Write out the entries below exactly. End with the line that contains "In silico complex, binder".

*** Block opens ***

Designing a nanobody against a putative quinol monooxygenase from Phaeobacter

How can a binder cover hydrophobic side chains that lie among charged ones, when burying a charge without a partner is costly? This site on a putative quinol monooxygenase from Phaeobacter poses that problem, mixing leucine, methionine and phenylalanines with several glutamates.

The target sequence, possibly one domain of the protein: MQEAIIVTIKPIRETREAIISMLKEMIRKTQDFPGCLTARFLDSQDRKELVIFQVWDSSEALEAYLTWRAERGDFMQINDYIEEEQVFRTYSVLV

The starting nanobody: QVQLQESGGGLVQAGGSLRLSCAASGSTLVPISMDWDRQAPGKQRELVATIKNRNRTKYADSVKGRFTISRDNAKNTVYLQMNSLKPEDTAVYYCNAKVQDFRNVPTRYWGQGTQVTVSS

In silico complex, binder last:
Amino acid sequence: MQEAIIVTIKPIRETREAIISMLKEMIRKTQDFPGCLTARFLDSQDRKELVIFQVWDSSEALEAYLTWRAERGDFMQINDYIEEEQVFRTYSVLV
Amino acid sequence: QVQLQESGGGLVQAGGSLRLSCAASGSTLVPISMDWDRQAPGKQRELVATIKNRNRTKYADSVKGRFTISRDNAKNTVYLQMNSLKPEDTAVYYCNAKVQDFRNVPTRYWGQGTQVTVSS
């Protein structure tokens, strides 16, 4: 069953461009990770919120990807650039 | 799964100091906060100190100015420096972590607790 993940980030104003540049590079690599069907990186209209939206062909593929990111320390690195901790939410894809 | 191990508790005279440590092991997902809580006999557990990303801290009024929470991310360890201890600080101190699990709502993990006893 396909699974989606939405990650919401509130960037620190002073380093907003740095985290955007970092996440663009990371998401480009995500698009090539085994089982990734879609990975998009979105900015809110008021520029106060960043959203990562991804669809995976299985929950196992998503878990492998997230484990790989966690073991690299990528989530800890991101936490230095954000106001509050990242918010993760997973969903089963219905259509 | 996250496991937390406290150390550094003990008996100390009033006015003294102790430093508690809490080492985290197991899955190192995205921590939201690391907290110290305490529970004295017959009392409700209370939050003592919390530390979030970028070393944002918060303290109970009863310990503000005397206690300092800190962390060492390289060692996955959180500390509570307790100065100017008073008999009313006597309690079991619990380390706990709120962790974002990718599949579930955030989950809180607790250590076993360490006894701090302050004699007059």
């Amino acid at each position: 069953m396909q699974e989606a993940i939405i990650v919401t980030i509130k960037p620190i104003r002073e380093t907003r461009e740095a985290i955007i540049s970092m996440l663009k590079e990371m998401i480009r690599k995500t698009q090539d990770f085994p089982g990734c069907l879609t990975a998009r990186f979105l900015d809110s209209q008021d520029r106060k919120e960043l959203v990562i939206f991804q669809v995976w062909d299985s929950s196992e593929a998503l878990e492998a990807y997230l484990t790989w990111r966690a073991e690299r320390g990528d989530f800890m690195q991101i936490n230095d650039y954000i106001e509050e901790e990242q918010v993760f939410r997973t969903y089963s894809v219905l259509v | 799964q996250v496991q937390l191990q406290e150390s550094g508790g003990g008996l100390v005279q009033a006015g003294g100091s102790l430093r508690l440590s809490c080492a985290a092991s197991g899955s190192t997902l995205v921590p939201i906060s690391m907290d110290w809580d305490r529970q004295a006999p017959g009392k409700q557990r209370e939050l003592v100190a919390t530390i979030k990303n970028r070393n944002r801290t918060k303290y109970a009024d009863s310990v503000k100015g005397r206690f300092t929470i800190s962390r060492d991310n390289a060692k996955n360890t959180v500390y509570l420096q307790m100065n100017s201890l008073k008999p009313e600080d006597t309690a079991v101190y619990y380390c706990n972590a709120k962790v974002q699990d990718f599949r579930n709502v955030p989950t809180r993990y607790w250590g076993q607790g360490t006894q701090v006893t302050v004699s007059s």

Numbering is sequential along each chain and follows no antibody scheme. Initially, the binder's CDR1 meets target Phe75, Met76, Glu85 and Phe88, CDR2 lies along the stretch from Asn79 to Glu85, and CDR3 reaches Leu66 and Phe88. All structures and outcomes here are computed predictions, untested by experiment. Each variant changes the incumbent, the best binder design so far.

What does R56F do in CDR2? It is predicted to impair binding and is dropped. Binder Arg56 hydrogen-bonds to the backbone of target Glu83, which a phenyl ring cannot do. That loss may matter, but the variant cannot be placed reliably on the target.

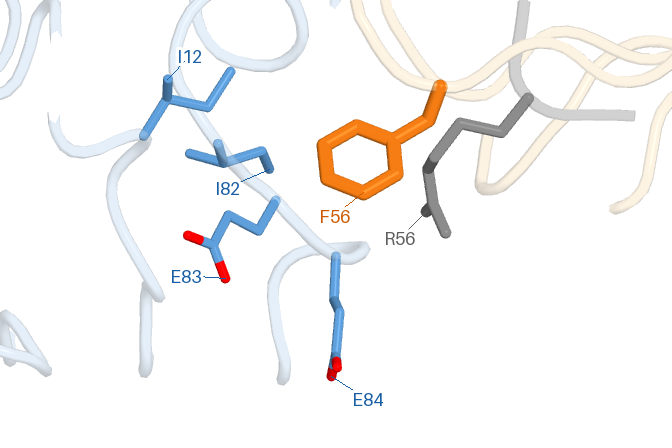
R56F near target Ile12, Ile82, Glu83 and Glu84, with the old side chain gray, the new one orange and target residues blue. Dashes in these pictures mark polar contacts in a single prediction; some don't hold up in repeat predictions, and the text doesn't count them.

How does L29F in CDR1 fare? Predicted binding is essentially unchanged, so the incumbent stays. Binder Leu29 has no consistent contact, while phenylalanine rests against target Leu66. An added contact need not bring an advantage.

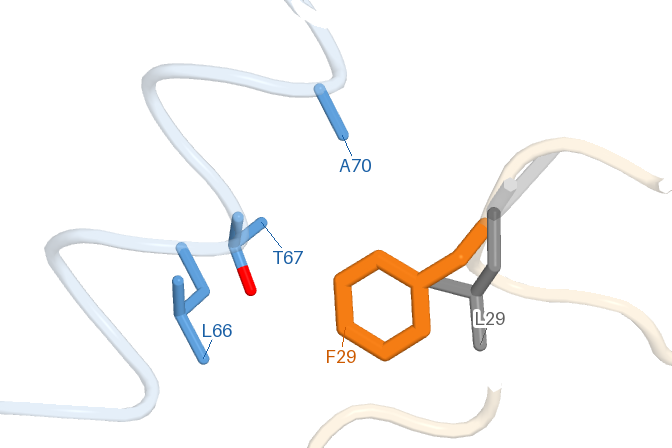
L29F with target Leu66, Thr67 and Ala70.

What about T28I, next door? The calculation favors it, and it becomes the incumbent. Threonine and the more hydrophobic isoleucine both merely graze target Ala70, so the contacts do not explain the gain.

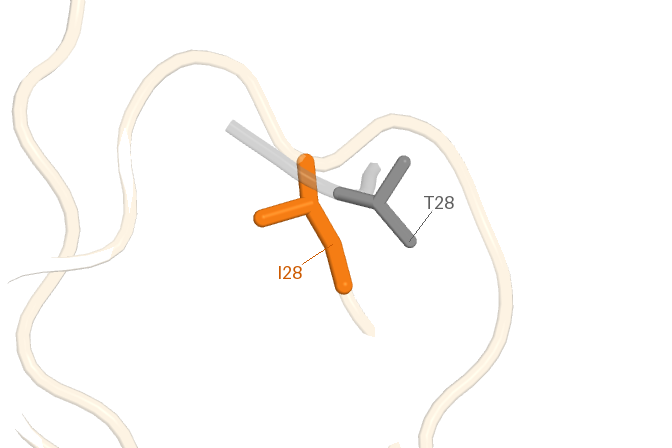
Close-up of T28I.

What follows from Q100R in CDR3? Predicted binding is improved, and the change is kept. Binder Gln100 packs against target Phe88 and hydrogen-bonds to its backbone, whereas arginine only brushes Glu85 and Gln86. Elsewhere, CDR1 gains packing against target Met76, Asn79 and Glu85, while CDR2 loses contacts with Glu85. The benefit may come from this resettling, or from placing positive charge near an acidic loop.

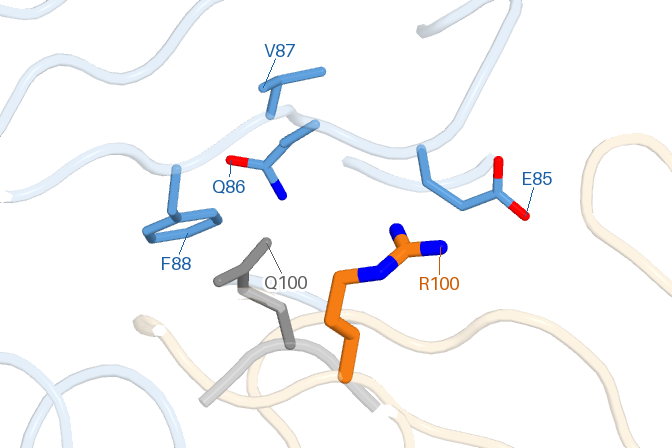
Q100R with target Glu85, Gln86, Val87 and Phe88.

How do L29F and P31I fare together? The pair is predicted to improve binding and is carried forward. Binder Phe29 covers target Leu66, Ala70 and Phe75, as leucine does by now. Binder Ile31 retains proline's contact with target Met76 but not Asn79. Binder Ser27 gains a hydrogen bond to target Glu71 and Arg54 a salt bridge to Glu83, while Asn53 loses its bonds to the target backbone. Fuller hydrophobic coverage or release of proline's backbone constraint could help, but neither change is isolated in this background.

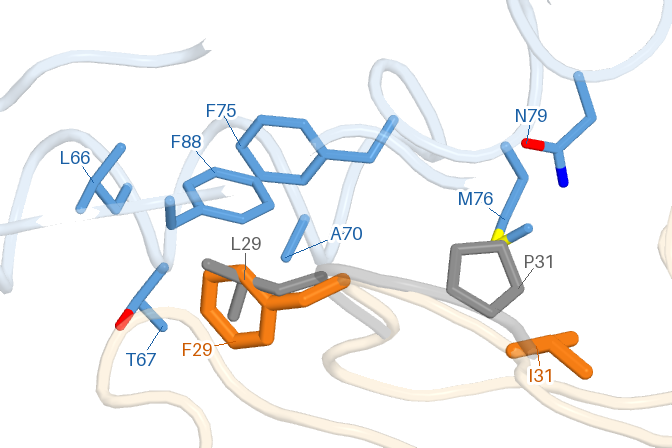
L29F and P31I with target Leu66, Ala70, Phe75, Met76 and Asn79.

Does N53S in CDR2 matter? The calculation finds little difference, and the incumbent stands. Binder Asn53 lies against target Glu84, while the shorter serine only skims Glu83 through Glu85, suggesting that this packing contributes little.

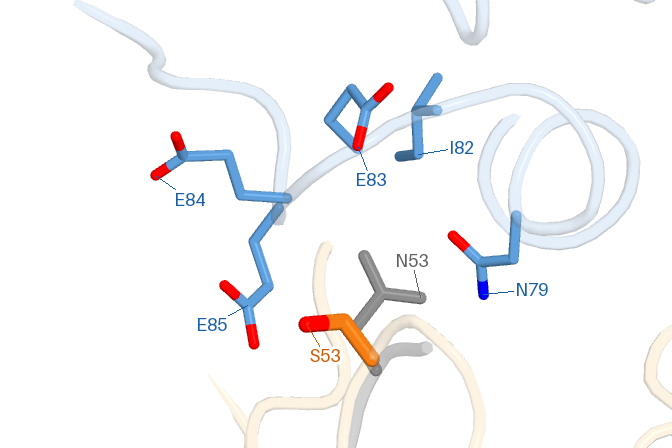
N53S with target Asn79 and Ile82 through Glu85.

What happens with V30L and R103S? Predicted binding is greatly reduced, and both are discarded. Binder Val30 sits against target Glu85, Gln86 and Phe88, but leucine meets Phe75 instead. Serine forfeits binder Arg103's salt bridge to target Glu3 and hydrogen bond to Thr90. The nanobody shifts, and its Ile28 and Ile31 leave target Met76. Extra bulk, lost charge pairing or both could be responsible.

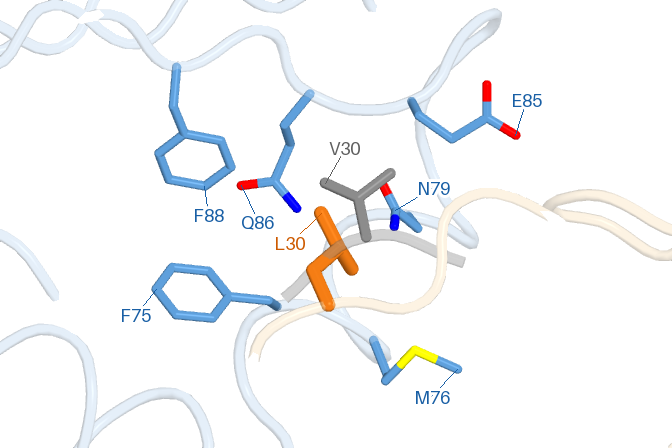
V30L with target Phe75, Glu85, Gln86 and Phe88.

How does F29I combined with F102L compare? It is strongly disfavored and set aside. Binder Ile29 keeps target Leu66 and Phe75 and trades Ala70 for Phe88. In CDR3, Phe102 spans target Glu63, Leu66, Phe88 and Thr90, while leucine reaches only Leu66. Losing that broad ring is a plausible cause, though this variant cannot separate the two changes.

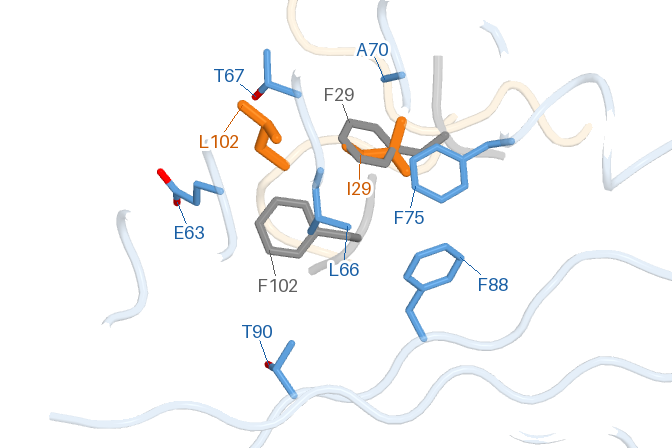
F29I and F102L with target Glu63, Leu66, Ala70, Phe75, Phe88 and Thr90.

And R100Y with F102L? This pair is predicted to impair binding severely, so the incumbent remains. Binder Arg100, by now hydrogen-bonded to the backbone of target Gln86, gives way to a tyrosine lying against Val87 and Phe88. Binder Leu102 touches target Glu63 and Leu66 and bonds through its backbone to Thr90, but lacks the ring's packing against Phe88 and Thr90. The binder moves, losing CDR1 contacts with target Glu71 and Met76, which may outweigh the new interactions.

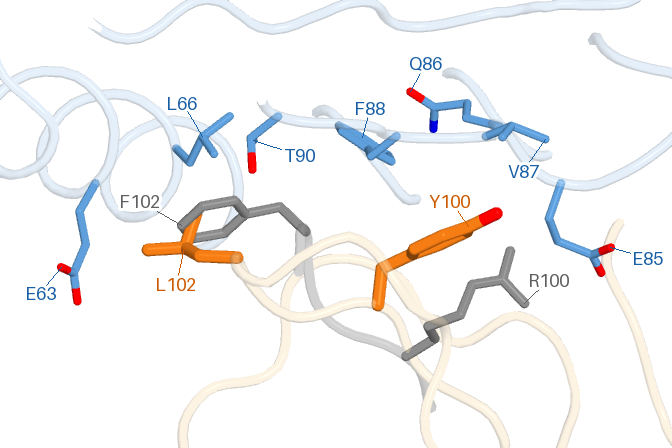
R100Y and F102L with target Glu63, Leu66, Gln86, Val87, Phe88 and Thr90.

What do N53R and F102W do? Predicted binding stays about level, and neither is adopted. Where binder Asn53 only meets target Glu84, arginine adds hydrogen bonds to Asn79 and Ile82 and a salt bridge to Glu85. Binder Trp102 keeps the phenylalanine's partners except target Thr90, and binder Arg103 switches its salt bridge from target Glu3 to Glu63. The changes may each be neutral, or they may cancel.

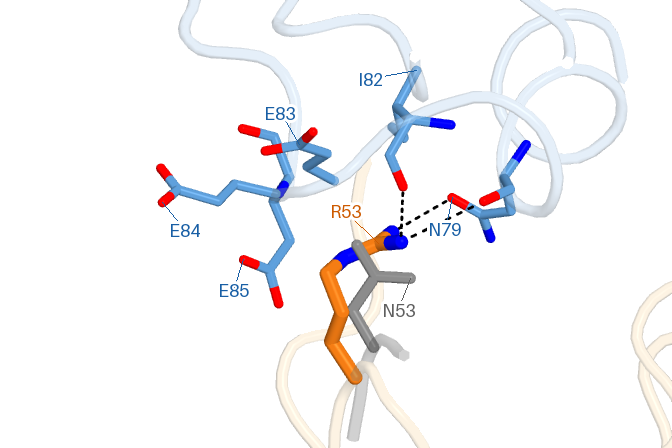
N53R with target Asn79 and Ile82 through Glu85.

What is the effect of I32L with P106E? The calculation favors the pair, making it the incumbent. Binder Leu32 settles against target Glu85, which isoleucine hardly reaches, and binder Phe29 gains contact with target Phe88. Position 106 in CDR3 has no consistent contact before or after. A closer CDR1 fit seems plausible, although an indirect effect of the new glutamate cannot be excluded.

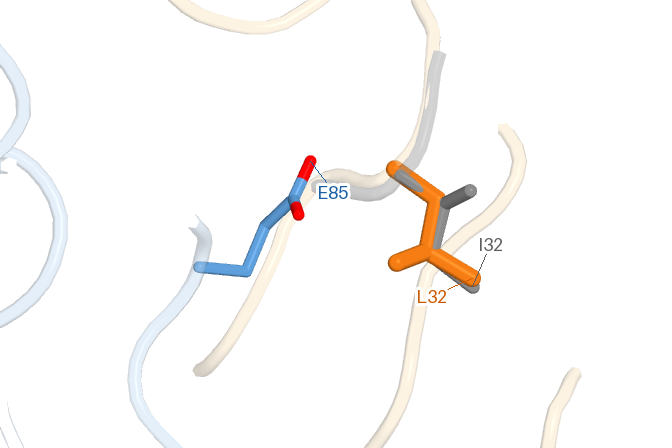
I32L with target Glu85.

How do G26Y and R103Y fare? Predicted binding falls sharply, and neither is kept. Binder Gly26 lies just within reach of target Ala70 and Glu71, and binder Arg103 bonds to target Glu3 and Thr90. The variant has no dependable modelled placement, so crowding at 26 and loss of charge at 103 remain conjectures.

*** Block closes ***

[Written answer]
Designing a nanobody against a putative quinol monooxygenase from Phaeobacter

How can a binder cover hydrophobic side chains that lie among charged ones, when burying a charge without a partner is costly? This site on a putative quinol monooxygenase from Phaeobacter poses that problem, mixing leucine, methionine and phenylalanines with several glutamates.

The target sequence, possibly one domain of the protein: MQEAIIVTIKPIRETREAIISMLKEMIRKTQDFPGCLTARFLDSQDRKELVIFQVWDSSEALEAYLTWRAERGDFMQINDYIEEEQVFRTYSVLV

The starting nanobody: QVQLQESGGGLVQAGGSLRLSCAASGSTLVPISMDWDRQAPGKQRELVATIKNRNRTKYADSVKGRFTISRDNAKNTVYLQMNSLKPEDTAVYYCNAKVQDFRNVPTRYWGQGTQVTVSS

In silico complex, binder last:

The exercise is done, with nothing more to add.